| Goal of the exercise |
Your task is to print all of the entries exactly, though the pictures should not be included.

| Data to process |
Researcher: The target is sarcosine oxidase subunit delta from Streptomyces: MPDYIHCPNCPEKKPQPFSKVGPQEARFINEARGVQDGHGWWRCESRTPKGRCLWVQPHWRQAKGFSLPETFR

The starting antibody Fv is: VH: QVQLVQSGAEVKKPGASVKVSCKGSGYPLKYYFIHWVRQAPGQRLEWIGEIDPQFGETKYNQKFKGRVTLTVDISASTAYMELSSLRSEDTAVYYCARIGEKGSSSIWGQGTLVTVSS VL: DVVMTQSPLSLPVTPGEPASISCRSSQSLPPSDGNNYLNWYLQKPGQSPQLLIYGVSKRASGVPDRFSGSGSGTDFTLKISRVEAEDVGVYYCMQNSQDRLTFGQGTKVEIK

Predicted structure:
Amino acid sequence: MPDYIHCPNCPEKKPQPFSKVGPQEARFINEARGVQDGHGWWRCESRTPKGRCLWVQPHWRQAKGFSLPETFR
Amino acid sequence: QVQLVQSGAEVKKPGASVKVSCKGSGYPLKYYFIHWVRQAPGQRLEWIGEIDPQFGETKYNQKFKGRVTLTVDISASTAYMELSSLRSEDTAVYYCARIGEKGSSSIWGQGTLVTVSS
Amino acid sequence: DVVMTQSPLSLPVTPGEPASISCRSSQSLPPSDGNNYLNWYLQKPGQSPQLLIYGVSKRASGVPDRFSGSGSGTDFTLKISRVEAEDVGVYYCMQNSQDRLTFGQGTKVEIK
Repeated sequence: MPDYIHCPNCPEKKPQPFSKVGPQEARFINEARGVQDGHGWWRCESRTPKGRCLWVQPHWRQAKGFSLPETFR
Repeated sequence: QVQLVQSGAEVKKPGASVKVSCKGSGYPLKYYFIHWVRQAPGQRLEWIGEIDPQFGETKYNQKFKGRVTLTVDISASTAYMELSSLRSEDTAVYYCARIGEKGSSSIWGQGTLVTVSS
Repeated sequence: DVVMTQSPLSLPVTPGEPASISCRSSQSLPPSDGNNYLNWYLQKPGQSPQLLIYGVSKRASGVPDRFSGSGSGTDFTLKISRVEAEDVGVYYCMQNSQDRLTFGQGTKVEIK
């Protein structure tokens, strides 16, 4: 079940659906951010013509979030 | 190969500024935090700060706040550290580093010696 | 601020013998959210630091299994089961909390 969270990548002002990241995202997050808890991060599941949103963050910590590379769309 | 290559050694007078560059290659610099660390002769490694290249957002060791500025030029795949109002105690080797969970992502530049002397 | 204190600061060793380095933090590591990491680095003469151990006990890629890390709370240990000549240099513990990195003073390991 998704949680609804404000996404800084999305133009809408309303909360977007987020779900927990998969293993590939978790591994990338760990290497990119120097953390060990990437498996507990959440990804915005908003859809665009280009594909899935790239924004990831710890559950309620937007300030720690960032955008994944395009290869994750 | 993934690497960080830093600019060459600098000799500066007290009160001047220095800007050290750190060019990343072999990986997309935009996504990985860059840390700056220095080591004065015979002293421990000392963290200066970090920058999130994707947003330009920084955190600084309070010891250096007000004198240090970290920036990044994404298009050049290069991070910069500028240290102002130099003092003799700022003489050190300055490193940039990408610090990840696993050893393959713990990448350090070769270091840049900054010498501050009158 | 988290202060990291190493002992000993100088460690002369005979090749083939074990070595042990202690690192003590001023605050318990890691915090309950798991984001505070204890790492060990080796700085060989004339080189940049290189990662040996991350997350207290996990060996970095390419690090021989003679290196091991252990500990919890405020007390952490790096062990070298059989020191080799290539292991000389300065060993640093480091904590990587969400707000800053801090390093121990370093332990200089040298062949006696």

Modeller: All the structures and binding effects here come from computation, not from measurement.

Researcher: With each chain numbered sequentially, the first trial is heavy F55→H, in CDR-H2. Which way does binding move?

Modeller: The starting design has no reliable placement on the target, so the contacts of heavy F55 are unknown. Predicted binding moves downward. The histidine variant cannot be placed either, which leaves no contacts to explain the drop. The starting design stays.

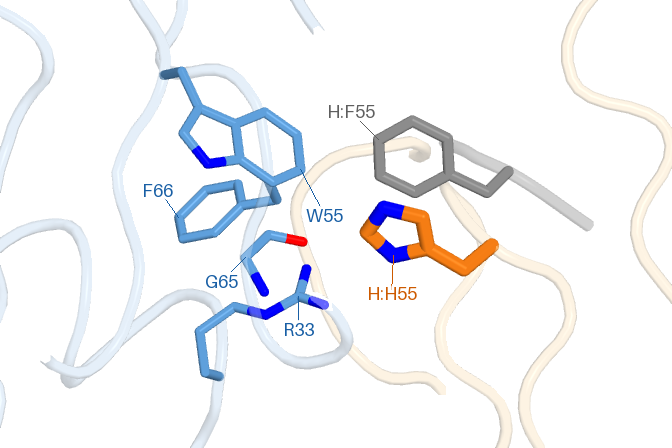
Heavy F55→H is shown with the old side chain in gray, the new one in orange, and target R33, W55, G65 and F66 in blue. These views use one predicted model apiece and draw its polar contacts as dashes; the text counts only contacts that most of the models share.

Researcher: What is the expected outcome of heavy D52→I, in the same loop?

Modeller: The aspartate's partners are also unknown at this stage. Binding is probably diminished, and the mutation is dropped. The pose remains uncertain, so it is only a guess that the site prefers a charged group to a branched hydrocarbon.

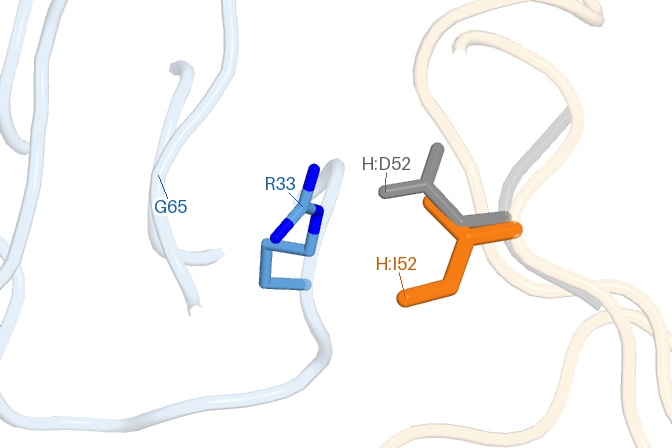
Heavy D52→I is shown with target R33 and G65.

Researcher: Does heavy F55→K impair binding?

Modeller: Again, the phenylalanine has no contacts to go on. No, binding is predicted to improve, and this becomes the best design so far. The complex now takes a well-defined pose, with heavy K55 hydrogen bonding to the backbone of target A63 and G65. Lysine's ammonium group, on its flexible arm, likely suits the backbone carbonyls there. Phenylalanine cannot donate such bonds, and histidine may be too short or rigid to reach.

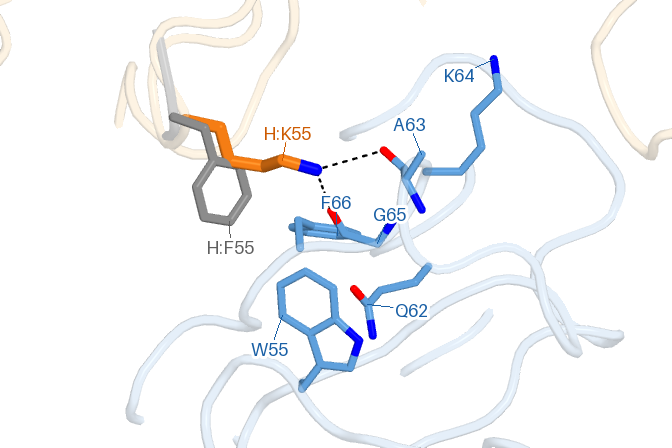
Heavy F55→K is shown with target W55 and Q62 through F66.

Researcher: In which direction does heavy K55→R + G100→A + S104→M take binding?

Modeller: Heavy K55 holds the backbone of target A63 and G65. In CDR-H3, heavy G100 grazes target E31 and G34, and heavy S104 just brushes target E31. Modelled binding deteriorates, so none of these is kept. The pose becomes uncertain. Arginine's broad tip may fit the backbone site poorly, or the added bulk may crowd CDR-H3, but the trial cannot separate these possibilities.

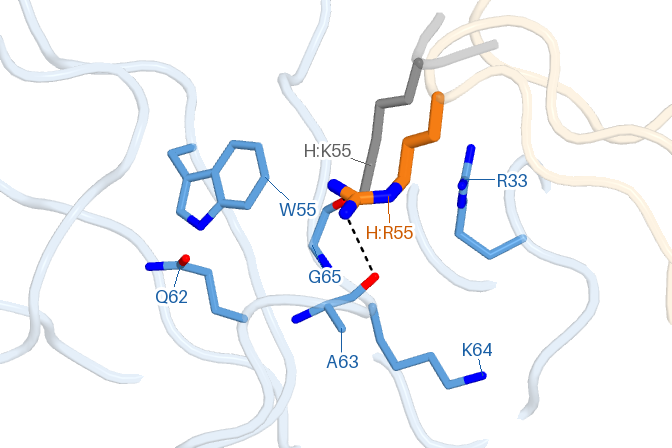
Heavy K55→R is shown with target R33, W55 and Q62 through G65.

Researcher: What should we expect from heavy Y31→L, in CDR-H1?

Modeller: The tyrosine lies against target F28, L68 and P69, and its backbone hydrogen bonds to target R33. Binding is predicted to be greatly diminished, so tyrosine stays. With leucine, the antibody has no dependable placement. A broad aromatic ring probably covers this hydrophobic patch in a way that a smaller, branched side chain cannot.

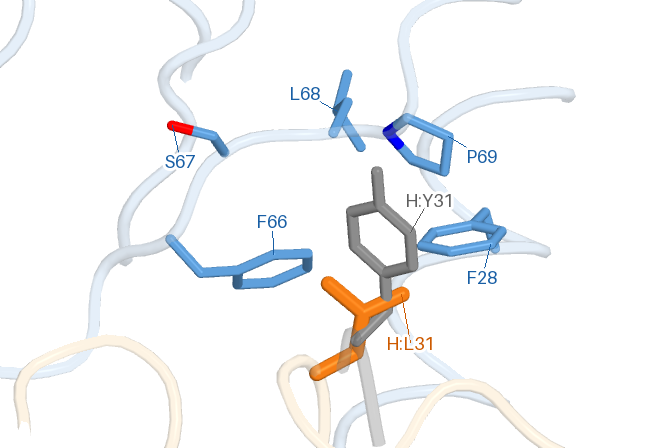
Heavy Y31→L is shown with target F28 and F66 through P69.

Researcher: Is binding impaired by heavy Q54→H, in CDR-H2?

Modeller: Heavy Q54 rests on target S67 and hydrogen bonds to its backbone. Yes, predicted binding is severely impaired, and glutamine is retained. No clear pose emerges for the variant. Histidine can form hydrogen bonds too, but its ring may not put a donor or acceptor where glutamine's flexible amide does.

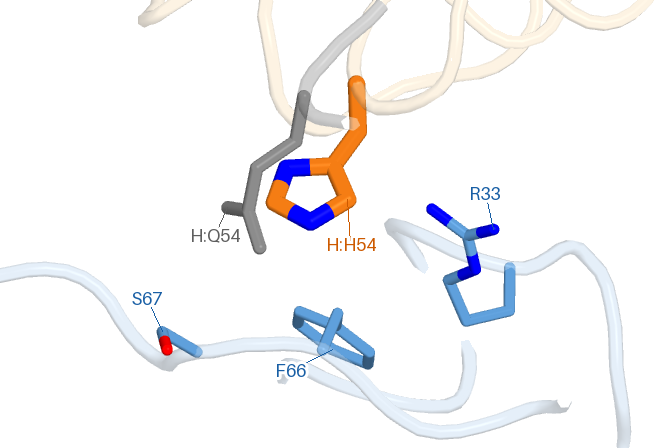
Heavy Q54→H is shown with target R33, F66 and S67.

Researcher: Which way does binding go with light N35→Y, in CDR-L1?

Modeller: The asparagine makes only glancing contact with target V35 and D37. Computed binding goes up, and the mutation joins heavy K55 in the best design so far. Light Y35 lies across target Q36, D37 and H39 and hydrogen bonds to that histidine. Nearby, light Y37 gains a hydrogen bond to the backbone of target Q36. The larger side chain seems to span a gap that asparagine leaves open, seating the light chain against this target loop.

| Response to the task |
Researcher: The target is sarcosine oxidase subunit delta from Streptomyces: MPDYIHCPNCPEKKPQPFSKVGPQEARFINEARGVQDGHGWWRCESRTPKGRCLWVQPHWRQAKGFSLPETFR

The starting antibody Fv is: VH: QVQLVQSGAEVKKPGASVKVSCKGSGYPLKYYFIHWVRQAPGQRLEWIGEIDPQFGETKYNQKFKGRVTLTVDISASTAYMELSSLRSEDTAVYYCARIGEKGSSSIWGQGTLVTVSS VL: DVVMTQSPLSLPVTPGEPASISCRSSQSLPPSDGNNYLNWYLQKPGQSPQLLIYGVSKRASGVPDRFSGSGSGTDFTLKISRVEAEDVGVYYCMQNSQDRLTFGQGTKVEIK

Predicted structure:
Amino acid sequence: MPDYIHCPNCPEKKPQPFSKVGPQEARFINEARGVQDGHGWWRCESRTPKGRCLWVQPHWRQAKGFSLPETFR
Amino acid sequence: QVQLVQSGAEVKKPGASVKVSCKGSGYPLKYYFIHWVRQAPGQRLEWIGEIDPQFGETKYNQKFKGRVTLTVDISASTAYMELSSLRSEDTAVYYCARIGEKGSSSIWGQGTLVTVSS
Amino acid sequence: DVVMTQSPLSLPVTPGEPASISCRSSQSLPPSDGNNYLNWYLQKPGQSPQLLIYGVSKRASGVPDRFSGSGSGTDFTLKISRVEAEDVGVYYCMQNSQDRLTFGQGTKVEIK
Repeated sequence: MPDYIHCPNCPEKKPQPFSKVGPQEARFINEARGVQDGHGWWRCESRTPKGRCLWVQPHWRQAKGFSLPETFR
Repeated sequence: QVQLVQSGAEVKKPGASVKVSCKGSGYPLKYYFIHWVRQAPGQRLEWIGEIDPQFGETKYNQKFKGRVTLTVDISASTAYMELSSLRSEDTAVYYCARIGEKGSSSIWGQGTLVTVSS
Repeated sequence: DVVMTQSPLSLPVTPGEPASISCRSSQSLPPSDGNNYLNWYLQKPGQSPQLLIYGVSKRASGVPDRFSGSGSGTDFTLKISRVEAEDVGVYYCMQNSQDRLTFGQGTKVEIK
């Protein structure tokens, strides 16, 4: 079940659906951010013509979030 | 190969500024935090700060706040550290580093010696 | 601020013998959210630091299994089961909390 969270990548002002990241995202997050808890991060599941949103963050910590590379769309 | 290559050694007078560059290659610099660390002769490694290249957002060791500025030029795949109002105690080797969970992502530049002397 | 204190600061060793380095933090590591990491680095003469151990006990890629890390709370240990000549240099513990990195003073390991 998704949680609804404000996404800084999305133009809408309303909360977007987020779900927990998969293993590939978790591994990338760990290497990119120097953390060990990437498996507990959440990804915005908003859809665009280009594909899935790239924004990831710890559950309620937007300030720690960032955008994944395009290869994750 | 993934690497960080830093600019060459600098000799500066007290009160001047220095800007050290750190060019990343072999990986997309935009996504990985860059840390700056220095080591004065015979002293421990000392963290200066970090920058999130994707947003330009920084955190600084309070010891250096007000004198240090970290920036990044994404298009050049290069991070910069500028240290102002130099003092003799700022003489050190300055490193940039990408610090990840696993050893393959713990990448350090070769270091840049900054010498501050009158 | 988290202060990291190493002992000993100088460690002369005979090749083939074990070595042990202690690192003590001023605050318990890691915090309950798991984001505070204890790492060990080796700085060989004339080189940049290189990662040996991350997350207290996990060996970095390419690090021989003679290196091991252990500990919890405020007390952490790096062990070298059989020191080799290539292991000389300065060993640093480091904590990587969400707000800053801090390093121990370093332990200089040298062949006696």

Modeller: All the structures and binding effects here come from computation, not from measurement.

Researcher: With each chain numbered sequentially, the first trial is heavy F55→H, in CDR-H2. Which way does binding move?

Modeller: The starting design has no reliable placement on the target, so the contacts of heavy F55 are unknown. Predicted binding moves downward. The histidine variant cannot be placed either, which leaves no contacts to explain the drop. The starting design stays.

Heavy F55→H is shown with the old side chain in gray, the new one in orange, and target R33, W55, G65 and F66 in blue. These views use one predicted model apiece and draw its polar contacts as dashes; the text counts only contacts that most of the models share.

Researcher: What is the expected outcome of heavy D52→I, in the same loop?

Modeller: The aspartate's partners are also unknown at this stage. Binding is probably diminished, and the mutation is dropped. The pose remains uncertain, so it is only a guess that the site prefers a charged group to a branched hydrocarbon.

Heavy D52→I is shown with target R33 and G65.

Researcher: Does heavy F55→K impair binding?

Modeller: Again, the phenylalanine has no contacts to go on. No, binding is predicted to improve, and this becomes the best design so far. The complex now takes a well-defined pose, with heavy K55 hydrogen bonding to the backbone of target A63 and G65. Lysine's ammonium group, on its flexible arm, likely suits the backbone carbonyls there. Phenylalanine cannot donate such bonds, and histidine may be too short or rigid to reach.

Heavy F55→K is shown with target W55 and Q62 through F66.

Researcher: In which direction does heavy K55→R + G100→A + S104→M take binding?

Modeller: Heavy K55 holds the backbone of target A63 and G65. In CDR-H3, heavy G100 grazes target E31 and G34, and heavy S104 just brushes target E31. Modelled binding deteriorates, so none of these is kept. The pose becomes uncertain. Arginine's broad tip may fit the backbone site poorly, or the added bulk may crowd CDR-H3, but the trial cannot separate these possibilities.

Heavy K55→R is shown with target R33, W55 and Q62 through G65.

Researcher: What should we expect from heavy Y31→L, in CDR-H1?

Modeller: The tyrosine lies against target F28, L68 and P69, and its backbone hydrogen bonds to target R33. Binding is predicted to be greatly diminished, so tyrosine stays. With leucine, the antibody has no dependable placement. A broad aromatic ring probably covers this hydrophobic patch in a way that a smaller, branched side chain cannot.

Heavy Y31→L is shown with target F28 and F66 through P69.

Researcher: Is binding impaired by heavy Q54→H, in CDR-H2?

Modeller: Heavy Q54 rests on target S67 and hydrogen bonds to its backbone. Yes, predicted binding is severely impaired, and glutamine is retained. No clear pose emerges for the variant. Histidine can form hydrogen bonds too, but its ring may not put a donor or acceptor where glutamine's flexible amide does.

Heavy Q54→H is shown with target R33, F66 and S67.

Researcher: Which way does binding go with light N35→Y, in CDR-L1?

Modeller: The asparagine makes only glancing contact with target V35 and D37. Computed binding goes up, and the mutation joins heavy K55 in the best design so far. Light Y35 lies across target Q36, D37 and H39 and hydrogen bonds to that histidine. Nearby, light Y37 gains a hydrogen bond to the backbone of target Q36. The larger side chain seems to span a gap that asparagine leaves open, seating the light chain against this target loop.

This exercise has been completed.